There is natural selection, and there is this:
I learned that only 1 to 2% of men who offer to donate to sperm banks are accepted as donors, and of those that are accepted, some donors are much popular among the donees than others.
Women who use sperm banks are looking to make a perfect baby: Handsome and brilliant. Talented and charming. Loving and kind. A match one might only dream of finding in the flesh.
“Donee,” apparently, is not some twentieth-century portmanteau construction intended to be the obvious opposite number to “donor”: Merriam-Webster traces it back to 1523.
“Many women see this as another way to give their child a head start in life,” says Lori Andrews, a professor at Chicago-Kent College of Law who has studied the sperm bank industry, of the high stakes of sperm selection.

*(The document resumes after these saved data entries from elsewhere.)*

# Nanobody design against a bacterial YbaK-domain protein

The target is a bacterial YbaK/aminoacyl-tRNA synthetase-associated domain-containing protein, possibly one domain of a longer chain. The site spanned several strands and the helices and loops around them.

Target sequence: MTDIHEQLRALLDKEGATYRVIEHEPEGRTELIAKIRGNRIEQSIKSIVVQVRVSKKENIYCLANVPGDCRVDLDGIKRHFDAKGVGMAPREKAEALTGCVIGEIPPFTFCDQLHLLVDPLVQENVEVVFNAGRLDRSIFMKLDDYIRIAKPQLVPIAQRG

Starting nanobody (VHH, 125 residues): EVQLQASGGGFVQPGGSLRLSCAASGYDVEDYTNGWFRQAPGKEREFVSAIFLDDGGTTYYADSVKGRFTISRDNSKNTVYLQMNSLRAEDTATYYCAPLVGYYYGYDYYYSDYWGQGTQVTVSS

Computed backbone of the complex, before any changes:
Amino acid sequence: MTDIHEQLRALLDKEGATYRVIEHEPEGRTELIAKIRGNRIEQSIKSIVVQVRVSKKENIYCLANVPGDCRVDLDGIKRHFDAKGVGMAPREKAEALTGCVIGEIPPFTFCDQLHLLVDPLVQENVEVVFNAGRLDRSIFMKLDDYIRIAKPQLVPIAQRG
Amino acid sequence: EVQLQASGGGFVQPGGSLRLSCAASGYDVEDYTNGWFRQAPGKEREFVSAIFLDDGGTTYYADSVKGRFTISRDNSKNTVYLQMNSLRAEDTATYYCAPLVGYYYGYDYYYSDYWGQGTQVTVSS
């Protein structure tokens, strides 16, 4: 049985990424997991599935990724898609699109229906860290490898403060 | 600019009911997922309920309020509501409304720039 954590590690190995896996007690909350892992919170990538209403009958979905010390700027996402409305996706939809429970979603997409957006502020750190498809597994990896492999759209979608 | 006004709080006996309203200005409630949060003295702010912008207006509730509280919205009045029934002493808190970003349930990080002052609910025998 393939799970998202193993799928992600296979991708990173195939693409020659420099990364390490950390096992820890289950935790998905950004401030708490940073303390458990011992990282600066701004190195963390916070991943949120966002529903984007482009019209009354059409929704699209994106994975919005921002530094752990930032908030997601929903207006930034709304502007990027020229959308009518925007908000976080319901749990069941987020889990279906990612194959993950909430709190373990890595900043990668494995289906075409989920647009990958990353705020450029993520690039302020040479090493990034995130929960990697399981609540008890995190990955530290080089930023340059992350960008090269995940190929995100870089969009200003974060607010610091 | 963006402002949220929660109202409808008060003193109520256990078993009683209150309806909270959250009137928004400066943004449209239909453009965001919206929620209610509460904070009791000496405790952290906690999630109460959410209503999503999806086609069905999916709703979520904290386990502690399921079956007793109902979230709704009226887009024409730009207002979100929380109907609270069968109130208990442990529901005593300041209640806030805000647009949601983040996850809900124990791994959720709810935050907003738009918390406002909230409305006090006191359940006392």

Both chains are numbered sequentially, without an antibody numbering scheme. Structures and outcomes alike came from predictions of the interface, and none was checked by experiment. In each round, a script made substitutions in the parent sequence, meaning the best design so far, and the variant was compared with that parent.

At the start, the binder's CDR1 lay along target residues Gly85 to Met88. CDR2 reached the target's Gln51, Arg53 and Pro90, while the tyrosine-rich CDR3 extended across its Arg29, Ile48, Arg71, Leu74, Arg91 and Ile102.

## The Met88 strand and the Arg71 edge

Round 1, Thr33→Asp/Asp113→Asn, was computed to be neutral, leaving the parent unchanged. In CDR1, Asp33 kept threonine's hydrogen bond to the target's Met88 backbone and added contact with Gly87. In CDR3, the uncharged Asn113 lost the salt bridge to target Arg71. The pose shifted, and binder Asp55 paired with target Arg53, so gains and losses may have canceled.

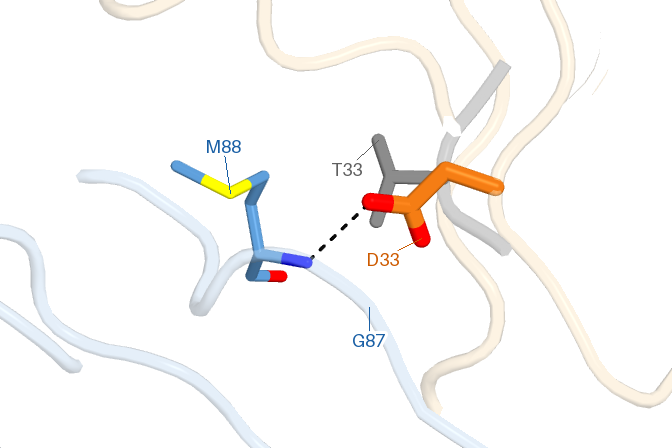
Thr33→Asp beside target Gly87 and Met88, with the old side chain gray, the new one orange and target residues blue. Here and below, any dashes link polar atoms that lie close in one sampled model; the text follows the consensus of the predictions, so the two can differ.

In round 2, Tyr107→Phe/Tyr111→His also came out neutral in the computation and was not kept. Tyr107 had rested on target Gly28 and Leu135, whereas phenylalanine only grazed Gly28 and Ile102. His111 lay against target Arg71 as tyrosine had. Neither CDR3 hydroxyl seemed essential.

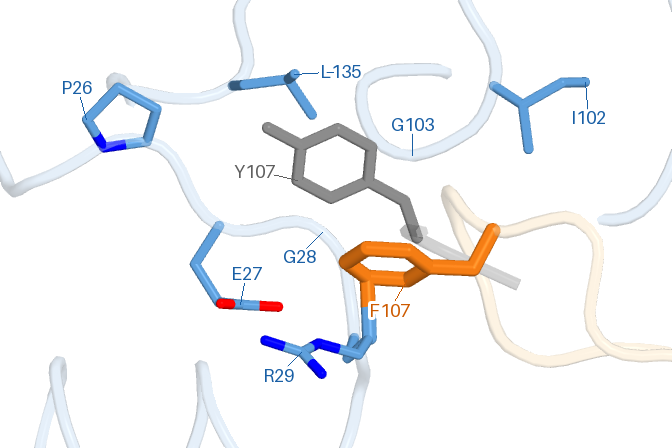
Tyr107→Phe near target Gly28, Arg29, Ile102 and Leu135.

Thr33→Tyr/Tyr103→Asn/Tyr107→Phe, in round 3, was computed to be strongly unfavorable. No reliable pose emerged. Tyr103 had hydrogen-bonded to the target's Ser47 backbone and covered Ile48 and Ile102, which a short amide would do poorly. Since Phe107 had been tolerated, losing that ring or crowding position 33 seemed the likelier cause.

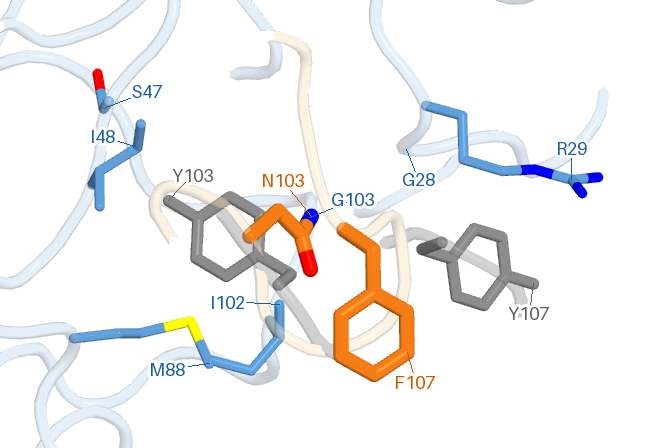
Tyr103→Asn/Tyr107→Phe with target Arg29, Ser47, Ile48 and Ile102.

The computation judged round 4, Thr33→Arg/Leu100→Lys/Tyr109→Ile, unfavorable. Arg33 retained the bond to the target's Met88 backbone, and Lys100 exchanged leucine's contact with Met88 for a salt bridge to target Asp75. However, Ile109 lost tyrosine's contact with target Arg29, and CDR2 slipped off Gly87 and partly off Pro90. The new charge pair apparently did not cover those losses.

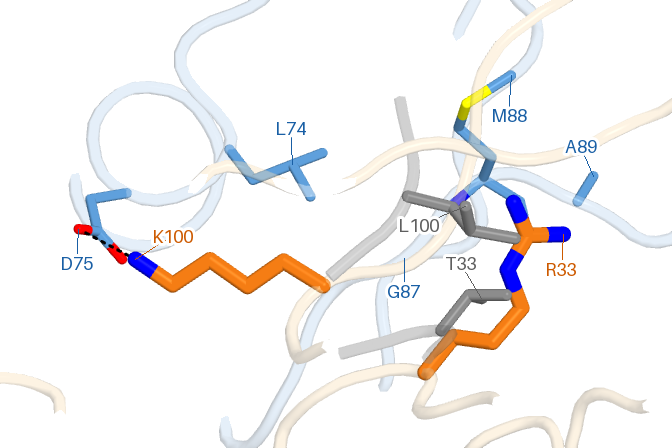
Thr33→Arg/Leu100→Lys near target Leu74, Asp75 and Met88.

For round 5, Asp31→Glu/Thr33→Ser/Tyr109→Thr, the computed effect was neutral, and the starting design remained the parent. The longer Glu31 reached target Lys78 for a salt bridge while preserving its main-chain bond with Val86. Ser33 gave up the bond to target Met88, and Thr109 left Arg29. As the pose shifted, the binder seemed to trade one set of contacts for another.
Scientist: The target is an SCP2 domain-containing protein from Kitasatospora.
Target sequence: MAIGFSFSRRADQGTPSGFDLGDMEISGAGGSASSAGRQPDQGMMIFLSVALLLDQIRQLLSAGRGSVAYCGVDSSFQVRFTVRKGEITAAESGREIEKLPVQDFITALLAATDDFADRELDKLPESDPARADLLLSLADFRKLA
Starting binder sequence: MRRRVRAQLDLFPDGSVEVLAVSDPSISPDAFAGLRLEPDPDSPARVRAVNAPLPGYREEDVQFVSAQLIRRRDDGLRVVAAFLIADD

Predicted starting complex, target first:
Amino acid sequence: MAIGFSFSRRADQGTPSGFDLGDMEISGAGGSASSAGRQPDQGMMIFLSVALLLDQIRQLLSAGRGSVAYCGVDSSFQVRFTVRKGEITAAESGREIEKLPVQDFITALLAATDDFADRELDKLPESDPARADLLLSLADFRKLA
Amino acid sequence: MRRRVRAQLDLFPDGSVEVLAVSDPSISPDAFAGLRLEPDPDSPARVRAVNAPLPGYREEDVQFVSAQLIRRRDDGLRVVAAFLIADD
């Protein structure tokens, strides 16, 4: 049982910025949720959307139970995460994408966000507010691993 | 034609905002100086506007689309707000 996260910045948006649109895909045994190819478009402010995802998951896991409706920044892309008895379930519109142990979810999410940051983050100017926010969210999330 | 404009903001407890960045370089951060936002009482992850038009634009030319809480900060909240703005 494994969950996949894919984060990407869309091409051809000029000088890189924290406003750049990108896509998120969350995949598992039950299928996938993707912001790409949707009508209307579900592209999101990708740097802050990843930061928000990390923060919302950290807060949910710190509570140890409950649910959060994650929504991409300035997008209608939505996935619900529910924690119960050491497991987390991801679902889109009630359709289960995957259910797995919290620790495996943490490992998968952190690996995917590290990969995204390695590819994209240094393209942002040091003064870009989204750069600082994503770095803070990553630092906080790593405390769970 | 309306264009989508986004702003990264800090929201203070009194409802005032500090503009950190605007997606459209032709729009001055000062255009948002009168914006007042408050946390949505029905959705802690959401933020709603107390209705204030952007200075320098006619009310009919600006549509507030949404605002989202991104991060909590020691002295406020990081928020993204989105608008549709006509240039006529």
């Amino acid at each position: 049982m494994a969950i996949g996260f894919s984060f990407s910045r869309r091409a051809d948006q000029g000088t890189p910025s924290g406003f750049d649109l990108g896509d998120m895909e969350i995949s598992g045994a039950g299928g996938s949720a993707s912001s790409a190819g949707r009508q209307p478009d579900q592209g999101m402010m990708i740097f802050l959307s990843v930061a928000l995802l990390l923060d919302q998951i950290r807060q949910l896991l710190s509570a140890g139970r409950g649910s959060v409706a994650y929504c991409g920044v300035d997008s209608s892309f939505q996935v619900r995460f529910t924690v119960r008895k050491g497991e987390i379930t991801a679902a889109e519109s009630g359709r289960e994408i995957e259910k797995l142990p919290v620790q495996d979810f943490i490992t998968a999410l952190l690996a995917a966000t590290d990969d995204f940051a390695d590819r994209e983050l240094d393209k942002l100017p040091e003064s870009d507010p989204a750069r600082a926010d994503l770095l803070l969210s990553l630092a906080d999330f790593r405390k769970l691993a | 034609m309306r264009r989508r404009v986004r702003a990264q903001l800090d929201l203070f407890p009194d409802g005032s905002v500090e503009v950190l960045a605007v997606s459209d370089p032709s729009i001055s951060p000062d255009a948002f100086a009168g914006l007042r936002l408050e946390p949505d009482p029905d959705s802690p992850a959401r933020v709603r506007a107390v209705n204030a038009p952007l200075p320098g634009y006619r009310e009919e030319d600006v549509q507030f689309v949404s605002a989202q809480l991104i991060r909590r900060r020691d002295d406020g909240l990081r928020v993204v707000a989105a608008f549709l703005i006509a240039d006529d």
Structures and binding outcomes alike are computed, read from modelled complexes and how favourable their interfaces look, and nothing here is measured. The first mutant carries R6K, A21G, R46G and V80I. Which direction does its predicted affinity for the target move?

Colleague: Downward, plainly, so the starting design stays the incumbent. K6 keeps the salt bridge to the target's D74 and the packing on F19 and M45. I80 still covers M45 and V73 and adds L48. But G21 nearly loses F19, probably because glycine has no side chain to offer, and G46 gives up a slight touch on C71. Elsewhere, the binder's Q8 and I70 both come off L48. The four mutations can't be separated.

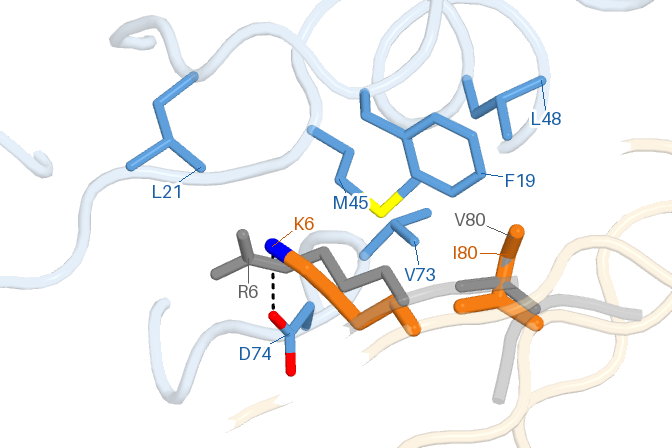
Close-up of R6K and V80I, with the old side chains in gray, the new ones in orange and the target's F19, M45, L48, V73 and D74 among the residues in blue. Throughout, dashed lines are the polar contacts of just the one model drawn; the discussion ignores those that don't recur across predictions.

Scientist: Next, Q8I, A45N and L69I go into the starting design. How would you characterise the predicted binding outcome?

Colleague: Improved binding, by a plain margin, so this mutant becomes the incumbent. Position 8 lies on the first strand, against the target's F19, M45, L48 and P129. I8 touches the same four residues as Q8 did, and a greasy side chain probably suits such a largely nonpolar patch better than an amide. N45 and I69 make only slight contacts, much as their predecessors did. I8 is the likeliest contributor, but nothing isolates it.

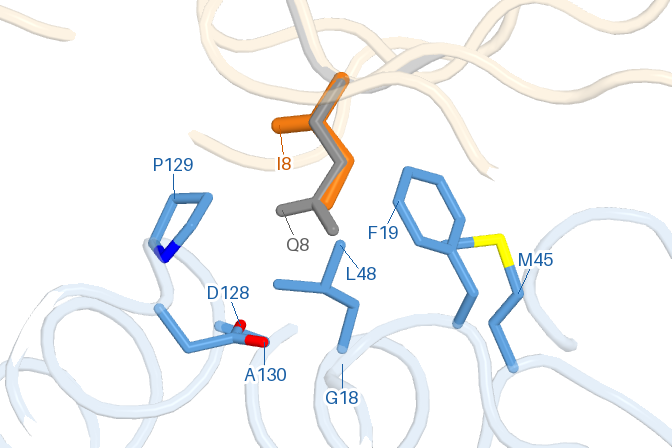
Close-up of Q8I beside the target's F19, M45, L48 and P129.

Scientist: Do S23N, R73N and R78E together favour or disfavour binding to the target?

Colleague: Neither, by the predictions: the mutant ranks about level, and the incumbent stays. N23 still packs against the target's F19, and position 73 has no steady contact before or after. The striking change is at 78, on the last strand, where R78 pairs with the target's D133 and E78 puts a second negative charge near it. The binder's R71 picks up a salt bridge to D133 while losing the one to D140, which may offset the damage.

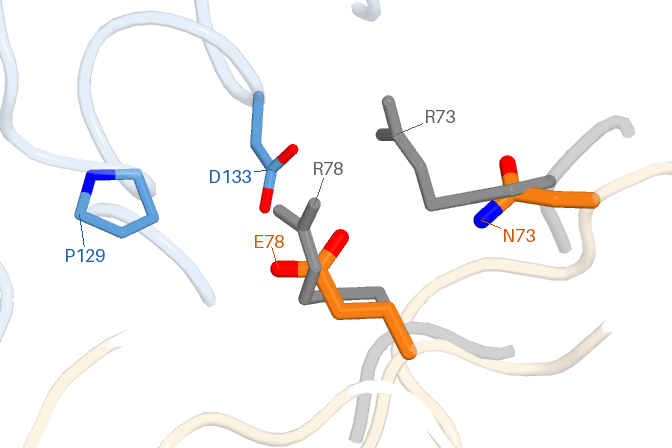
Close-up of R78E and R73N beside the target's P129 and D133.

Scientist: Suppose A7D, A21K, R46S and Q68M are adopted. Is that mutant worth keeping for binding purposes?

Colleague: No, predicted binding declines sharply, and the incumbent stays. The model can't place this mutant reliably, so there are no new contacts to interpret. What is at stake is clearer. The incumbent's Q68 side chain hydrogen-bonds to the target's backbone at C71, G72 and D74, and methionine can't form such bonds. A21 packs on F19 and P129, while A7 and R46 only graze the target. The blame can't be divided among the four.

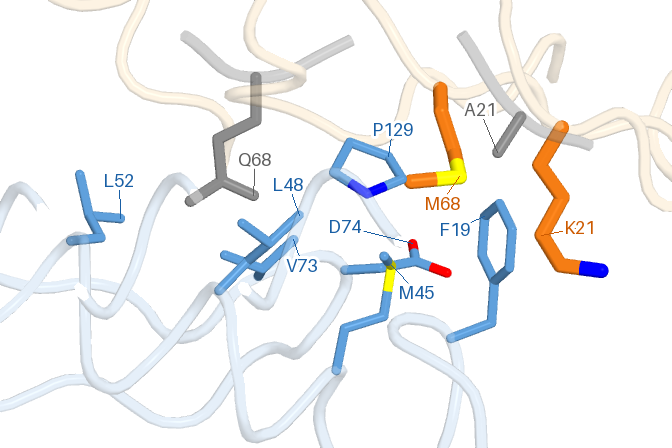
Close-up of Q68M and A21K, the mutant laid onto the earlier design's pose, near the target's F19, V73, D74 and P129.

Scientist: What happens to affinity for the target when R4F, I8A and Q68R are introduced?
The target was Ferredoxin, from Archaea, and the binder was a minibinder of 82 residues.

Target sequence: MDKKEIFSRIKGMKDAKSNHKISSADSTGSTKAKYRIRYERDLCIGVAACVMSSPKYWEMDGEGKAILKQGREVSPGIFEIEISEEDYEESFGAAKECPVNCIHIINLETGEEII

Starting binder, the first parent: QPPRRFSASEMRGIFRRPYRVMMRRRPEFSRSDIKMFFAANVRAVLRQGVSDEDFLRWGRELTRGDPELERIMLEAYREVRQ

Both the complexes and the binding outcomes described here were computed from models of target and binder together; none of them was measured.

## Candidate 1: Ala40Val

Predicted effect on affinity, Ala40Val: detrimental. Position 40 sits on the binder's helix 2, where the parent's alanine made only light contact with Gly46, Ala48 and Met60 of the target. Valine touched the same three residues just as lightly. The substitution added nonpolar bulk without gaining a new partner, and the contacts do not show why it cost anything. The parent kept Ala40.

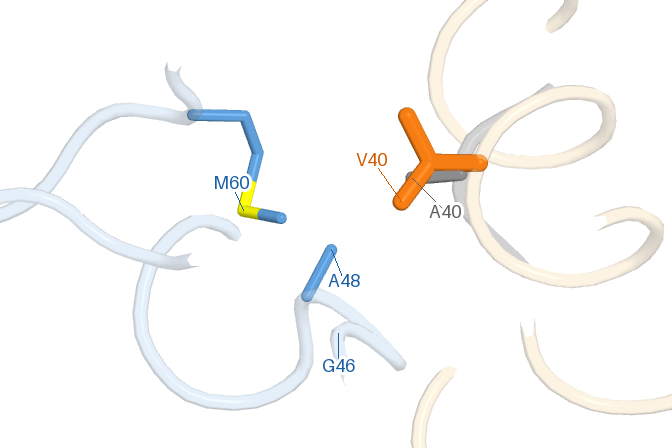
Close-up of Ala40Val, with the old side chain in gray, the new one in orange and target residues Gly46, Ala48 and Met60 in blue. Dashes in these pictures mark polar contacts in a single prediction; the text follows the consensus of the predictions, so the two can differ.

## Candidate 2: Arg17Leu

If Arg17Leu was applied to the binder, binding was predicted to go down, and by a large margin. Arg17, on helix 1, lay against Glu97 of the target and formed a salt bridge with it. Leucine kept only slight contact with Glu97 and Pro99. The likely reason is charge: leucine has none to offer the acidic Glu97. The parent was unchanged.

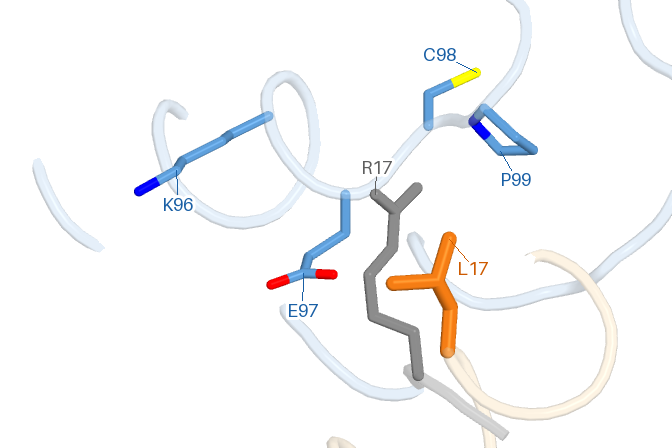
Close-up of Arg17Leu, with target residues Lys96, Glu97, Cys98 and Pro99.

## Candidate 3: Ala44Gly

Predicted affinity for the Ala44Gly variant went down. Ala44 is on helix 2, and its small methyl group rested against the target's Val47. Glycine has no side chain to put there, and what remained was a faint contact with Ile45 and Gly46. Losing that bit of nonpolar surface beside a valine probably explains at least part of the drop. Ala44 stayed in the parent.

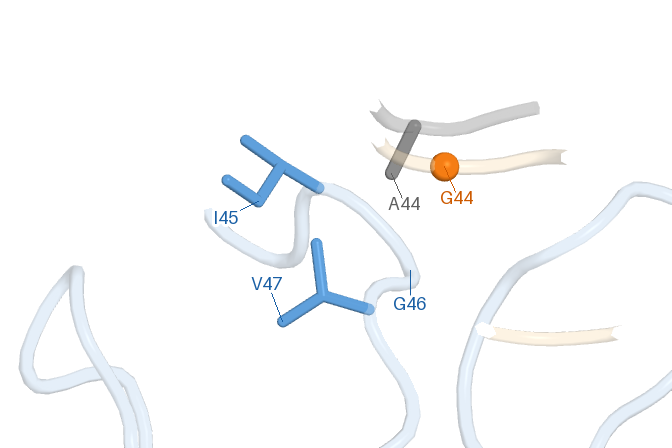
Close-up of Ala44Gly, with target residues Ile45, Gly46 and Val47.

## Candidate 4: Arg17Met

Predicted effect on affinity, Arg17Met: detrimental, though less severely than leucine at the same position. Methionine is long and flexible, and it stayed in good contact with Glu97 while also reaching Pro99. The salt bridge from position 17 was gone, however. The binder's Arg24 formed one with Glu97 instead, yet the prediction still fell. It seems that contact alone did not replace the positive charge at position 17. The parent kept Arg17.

And increasingly, say the banks, women want proof of perfection before buying a dream donor’s sperm. They ask for SAT scores and personality test results.
Actual men meeting their standards, one assumes, are few and far between. And according to legend, women spurn them anyway: better someone who can sweep you off your feet than someone who’ll happily sweep out the garage.
Furthermore, I’m not entirely sure the selection criteria exercised by the banks will be optimal. In 2011, Cryos International, a major worldwide sperm bank, began rejecting redheads as donors, claiming a surfeit thereof.